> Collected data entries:

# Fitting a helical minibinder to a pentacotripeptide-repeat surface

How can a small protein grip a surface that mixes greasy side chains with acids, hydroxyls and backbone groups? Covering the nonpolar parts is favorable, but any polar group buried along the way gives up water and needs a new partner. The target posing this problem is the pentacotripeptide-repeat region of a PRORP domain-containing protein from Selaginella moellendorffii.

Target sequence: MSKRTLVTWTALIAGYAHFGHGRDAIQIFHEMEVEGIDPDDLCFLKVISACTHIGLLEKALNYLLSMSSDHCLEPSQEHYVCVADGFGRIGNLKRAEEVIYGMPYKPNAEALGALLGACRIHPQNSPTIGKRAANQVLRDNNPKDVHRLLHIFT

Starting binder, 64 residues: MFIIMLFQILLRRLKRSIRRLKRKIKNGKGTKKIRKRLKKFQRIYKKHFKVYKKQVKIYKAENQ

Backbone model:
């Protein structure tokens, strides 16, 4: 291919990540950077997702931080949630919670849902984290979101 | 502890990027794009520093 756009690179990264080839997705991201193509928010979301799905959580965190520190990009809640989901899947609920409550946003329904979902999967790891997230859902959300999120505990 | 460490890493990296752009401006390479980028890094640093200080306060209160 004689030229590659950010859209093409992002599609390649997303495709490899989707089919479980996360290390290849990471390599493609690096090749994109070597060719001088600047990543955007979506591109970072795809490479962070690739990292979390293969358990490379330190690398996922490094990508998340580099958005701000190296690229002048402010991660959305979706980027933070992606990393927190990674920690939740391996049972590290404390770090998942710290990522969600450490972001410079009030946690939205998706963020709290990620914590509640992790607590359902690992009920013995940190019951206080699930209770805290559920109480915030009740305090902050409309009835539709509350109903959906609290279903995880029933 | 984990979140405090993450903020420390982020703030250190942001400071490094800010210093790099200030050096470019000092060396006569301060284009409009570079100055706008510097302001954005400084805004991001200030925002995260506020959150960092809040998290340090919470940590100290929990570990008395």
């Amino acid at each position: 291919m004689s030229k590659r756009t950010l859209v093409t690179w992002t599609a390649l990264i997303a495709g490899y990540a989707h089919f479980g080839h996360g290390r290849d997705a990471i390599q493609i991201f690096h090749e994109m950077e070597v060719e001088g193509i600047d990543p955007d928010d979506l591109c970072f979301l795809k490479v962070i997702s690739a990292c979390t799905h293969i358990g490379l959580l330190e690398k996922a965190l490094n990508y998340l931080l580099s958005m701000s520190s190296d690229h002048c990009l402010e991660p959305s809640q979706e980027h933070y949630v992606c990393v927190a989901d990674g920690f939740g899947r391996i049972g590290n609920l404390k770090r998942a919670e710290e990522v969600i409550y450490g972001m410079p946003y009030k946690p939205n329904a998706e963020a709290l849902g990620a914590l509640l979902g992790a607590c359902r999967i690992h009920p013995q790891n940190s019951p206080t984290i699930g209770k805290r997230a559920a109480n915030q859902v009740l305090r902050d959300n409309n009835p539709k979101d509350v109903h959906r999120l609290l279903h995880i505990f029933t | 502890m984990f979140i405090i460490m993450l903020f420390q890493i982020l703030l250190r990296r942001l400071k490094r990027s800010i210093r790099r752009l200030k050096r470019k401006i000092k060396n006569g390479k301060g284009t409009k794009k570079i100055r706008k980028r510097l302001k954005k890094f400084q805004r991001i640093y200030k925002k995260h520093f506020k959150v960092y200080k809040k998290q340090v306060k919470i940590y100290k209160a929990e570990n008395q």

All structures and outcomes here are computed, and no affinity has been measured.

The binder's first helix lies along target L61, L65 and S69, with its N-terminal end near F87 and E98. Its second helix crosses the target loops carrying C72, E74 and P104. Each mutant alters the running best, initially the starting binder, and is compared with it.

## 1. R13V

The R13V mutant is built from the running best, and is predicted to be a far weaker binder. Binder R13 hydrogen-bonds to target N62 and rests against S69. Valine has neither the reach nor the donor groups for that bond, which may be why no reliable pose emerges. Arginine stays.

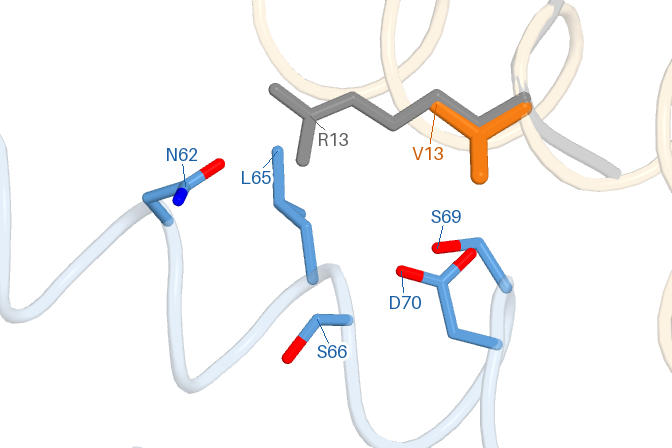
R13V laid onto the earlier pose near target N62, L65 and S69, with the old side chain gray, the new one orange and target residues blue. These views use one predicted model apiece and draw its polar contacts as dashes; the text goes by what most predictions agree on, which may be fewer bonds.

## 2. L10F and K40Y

> Exercise brief:
Reproduce each line from the data that has "repeat" in it.

> Problem solution:
# Fitting a helical minibinder to a pentacotripeptide-repeat surface
How can a small protein grip a surface that mixes greasy side chains with acids, hydroxyls and backbone groups? Covering the nonpolar parts is favorable, but any polar group buried along the way gives up water and needs a new partner. The target posing this problem is the pentacotripeptide-repeat region of a PRORP domain-containing protein from Selaginella moellendorffii.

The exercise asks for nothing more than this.